### Task
Give again, word for word, the lines below that run from the line with "Numbering runs sequentially" through the line with "Binder His100 and". Drop the pictures.

### Records
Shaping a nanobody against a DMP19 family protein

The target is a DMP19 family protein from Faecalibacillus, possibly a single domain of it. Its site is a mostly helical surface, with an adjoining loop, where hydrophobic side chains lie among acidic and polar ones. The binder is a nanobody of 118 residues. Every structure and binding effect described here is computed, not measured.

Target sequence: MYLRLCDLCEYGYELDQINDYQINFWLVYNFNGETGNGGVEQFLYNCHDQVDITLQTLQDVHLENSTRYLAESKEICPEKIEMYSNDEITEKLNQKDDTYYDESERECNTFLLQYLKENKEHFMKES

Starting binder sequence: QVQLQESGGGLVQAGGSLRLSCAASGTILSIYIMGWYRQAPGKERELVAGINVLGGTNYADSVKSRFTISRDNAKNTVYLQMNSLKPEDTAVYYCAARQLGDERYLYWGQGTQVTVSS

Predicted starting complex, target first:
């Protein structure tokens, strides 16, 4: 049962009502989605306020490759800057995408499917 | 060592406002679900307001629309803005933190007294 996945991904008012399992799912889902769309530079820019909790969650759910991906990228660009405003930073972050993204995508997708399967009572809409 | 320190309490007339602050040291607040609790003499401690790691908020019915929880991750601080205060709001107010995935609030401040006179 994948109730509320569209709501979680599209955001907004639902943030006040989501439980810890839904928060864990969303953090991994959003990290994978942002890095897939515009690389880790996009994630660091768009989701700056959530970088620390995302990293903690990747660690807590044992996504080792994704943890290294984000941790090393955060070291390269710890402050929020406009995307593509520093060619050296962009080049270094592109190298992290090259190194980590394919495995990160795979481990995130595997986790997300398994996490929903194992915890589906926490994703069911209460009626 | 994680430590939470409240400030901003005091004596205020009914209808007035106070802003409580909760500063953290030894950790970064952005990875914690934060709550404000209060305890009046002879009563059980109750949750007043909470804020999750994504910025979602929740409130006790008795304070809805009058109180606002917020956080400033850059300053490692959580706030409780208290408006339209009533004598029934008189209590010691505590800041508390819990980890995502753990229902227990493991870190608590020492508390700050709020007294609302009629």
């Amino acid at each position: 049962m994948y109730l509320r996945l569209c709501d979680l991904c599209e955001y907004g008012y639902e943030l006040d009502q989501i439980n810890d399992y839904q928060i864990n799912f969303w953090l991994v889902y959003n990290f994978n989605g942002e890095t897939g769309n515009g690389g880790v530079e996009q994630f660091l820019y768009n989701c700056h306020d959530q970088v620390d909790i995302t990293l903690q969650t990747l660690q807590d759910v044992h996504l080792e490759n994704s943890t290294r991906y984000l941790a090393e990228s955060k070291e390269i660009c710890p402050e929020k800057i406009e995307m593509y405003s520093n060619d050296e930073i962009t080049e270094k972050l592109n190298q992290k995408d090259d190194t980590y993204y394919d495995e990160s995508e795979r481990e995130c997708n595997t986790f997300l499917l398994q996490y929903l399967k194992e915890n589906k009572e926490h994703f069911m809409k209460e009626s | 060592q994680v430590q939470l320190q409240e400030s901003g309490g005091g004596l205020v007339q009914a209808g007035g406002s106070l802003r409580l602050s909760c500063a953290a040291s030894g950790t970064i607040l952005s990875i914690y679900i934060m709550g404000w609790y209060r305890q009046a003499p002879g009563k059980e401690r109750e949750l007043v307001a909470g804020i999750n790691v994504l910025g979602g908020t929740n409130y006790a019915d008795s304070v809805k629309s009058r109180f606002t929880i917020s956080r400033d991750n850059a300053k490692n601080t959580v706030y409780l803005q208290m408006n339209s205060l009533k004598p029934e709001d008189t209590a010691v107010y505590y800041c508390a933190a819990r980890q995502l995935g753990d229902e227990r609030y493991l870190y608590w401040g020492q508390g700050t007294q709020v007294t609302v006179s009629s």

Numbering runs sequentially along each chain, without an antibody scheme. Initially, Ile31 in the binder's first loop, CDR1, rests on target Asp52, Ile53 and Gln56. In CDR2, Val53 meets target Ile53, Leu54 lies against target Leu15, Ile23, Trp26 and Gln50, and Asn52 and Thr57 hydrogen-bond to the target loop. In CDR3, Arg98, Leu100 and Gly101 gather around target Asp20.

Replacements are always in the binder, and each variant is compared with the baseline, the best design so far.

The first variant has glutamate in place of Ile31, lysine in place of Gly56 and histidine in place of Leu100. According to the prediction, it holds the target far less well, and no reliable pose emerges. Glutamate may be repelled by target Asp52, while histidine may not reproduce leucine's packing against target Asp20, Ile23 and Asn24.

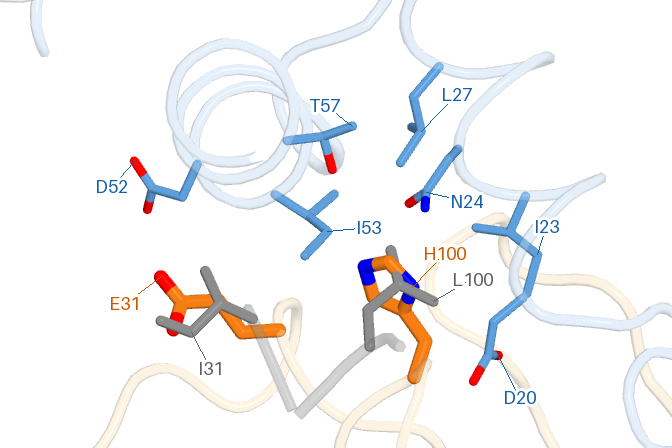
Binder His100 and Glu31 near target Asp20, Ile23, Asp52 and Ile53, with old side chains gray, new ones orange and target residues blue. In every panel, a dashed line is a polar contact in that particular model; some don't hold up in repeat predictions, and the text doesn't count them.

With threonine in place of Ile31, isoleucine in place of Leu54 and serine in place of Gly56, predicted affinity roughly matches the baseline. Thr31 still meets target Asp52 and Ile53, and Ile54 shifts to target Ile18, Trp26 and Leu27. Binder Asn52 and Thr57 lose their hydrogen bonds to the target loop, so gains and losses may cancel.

### Worked solution
Numbering runs sequentially along each chain, without an antibody scheme. Initially, Ile31 in the binder's first loop, CDR1, rests on target Asp52, Ile53 and Gln56. In CDR2, Val53 meets target Ile53, Leu54 lies against target Leu15, Ile23, Trp26 and Gln50, and Asn52 and Thr57 hydrogen-bond to the target loop. In CDR3, Arg98, Leu100 and Gly101 gather around target Asp20.

Replacements are always in the binder, and each variant is compared with the baseline, the best design so far.

The first variant has glutamate in place of Ile31, lysine in place of Gly56 and histidine in place of Leu100. According to the prediction, it holds the target far less well, and no reliable pose emerges. Glutamate may be repelled by target Asp52, while histidine may not reproduce leucine's packing against target Asp20, Ile23 and Asn24.

Binder His100 and Glu31 near target Asp20, Ile23, Asp52 and Ile53, with old side chains gray, new ones orange and target residues blue. In every panel, a dashed line is a polar contact in that particular model; some don't hold up in repeat predictions, and the text doesn't count them.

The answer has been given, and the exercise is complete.